Après la mort d'Armstrong en 1986, l'administration de l'Église est assurée par Joseph W. Tkach (1986-1995) puis par son fils Joseph Tkach Jr (depuis 1995)[4]. Ceux-ci apportent de profonds changements en matière de doctrines, lesquelles s'accordent davantage avec les positions chrétiennes évangéliques, notamment au sujet de la Trinité[4]. Après ces modifications, l'Église est acceptée comme membre de l'Association nationale évangélique des États-Unis.

Plusieurs pasteurs chrétiens qui s'étaient opposés aux changements doctrinaux, après avoir quitté l'Église, créent des groupes dissidents : l'Église de Dieu de Philadelphie créée en 1989, l'Église globale de Dieu, l'Église du Dieu Vivant en 1993, l'Église unie de Dieu en 1995 et l'Église de Dieu restaurée en 1999. L'Église perd beaucoup de fidèles à cause de ces changements théologiques et tous les groupes qui en sont issus sont une taille relativement modeste.

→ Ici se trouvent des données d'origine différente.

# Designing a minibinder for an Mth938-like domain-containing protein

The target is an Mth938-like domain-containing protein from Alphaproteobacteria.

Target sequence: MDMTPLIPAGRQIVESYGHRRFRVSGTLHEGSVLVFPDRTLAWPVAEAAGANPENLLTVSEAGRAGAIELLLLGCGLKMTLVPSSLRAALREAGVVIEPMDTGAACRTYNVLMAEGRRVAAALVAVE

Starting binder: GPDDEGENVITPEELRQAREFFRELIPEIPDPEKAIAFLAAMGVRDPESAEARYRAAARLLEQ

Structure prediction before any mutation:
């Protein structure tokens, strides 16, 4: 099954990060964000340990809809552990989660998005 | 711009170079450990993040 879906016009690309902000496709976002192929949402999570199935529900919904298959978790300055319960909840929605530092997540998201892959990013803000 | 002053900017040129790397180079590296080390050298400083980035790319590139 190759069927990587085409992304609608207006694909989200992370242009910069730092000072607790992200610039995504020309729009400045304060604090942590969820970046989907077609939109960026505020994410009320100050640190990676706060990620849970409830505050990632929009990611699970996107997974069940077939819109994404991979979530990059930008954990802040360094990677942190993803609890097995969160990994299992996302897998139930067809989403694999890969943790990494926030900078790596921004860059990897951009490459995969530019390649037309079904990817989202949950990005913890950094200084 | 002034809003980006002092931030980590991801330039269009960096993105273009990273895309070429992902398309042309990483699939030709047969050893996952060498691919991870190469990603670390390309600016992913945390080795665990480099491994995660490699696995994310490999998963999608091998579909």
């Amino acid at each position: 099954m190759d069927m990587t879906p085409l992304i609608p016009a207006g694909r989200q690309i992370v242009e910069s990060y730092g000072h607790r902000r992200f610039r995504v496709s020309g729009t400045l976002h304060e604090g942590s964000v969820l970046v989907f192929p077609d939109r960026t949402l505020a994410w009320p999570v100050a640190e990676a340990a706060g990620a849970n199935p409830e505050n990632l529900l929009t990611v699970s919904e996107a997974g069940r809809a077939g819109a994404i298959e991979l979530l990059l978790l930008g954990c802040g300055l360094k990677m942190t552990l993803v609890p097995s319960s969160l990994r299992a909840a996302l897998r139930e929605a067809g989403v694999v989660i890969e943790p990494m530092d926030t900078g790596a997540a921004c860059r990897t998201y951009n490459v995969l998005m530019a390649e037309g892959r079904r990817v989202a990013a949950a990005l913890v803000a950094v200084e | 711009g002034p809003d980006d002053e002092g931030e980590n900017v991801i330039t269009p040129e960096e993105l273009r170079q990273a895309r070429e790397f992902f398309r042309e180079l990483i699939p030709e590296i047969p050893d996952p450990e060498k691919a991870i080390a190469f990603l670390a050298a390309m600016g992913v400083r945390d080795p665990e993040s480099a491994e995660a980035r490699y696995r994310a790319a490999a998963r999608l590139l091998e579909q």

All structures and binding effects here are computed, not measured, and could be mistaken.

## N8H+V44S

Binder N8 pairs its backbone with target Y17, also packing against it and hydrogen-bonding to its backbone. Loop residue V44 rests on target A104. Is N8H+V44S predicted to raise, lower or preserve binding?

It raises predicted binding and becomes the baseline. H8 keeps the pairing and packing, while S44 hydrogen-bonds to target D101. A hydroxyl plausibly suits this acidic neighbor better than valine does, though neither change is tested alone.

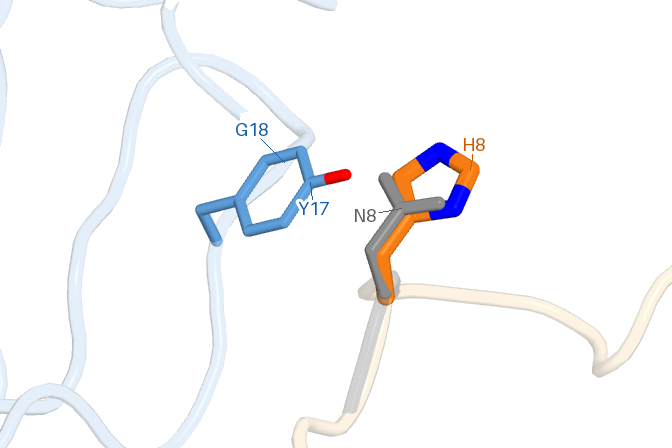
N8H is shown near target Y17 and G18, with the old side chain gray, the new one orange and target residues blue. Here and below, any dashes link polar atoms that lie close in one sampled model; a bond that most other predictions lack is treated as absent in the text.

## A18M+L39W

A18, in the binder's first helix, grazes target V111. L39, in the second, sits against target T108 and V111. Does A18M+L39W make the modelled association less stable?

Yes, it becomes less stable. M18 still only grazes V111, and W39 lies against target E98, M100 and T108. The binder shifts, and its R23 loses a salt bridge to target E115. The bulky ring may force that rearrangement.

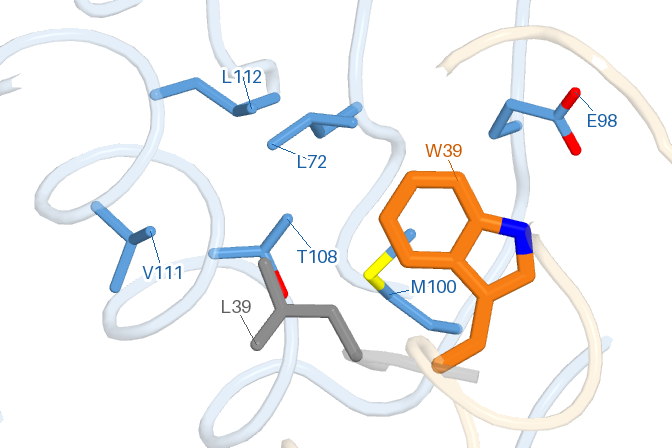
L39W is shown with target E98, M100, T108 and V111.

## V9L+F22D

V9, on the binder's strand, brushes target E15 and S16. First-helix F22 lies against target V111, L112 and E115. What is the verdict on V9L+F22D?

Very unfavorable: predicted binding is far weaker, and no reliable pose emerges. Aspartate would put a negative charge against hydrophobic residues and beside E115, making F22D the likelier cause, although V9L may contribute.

En 2004, on dénombrait environ 900 églises et 50 000 membres dans 100 pays[5].

En 2009, l'Église prend le nom de Grace Communion International[3].

Les scandales[modifier | modifier le code]

L'Église Universelle de Dieu fait partie des associations considérées comme sectes en France[6]. Elle regrouperait entre 500 et 2000 adeptes sur le territoire. Aux USA, les membres de l'Église devaient donner 30% de leurs revenus.[7]

Dès 1972, elle dut faire face à divers scandales, le premier étant le fait que les prédictions avancées par l'Église ne s'étaient pas réalisées. En 1978, Garner Ted Armstrong accusa son père, Herbert W. Armstrong (en) le fondateur, de s'être montré violent avec sa sœur dans les années 30. Toutefois, ces accusations interviennent à un moment de grandes tensions entre eux liées à l'excommunication de Garner Ted[8].

En 1979, plusieurs anciens membres de l'Église portèrent plainte auprès de l'État de Californie pour détournement de fonds contre Herbert W. Armstrong et son bras droit Stanley Rader, les accusant de détourner l'argent via des déclarations de frais exorbitantes de 60 millions de dollars annuels. Le procureur général, George Deukmejian, plaça le campus de l'Église à Pasadena sous tutelle de l'État pendant 6 mois. Les charges furent abandonnées lorsque la loi fut modifiée afin d'interdire au procureur général de s'ingérer dans les finances de groupes religieux[9].

Le plus grand scandale auquel elle a eu à faire face eut lieu en 1984, à la suite de la fermeture des camps New Bethany Home for Girls & Boys. Ces camps étaient des camps de rééducation, tenus par l'Independent Fundamentalist Baptist Church[10], où étaient envoyés les jeunes homosexuels, entre autres, de l’Église Universelle de Dieu pour les «reconvertir». James Swift y fut enfermé pendant 17 semaines au cours desquelles il fut enchaîné, torturé, violé, électrocuté, affamé[11],[12]. Son calvaire a été raconté dans un épisode de Haunting sur Netflix[13].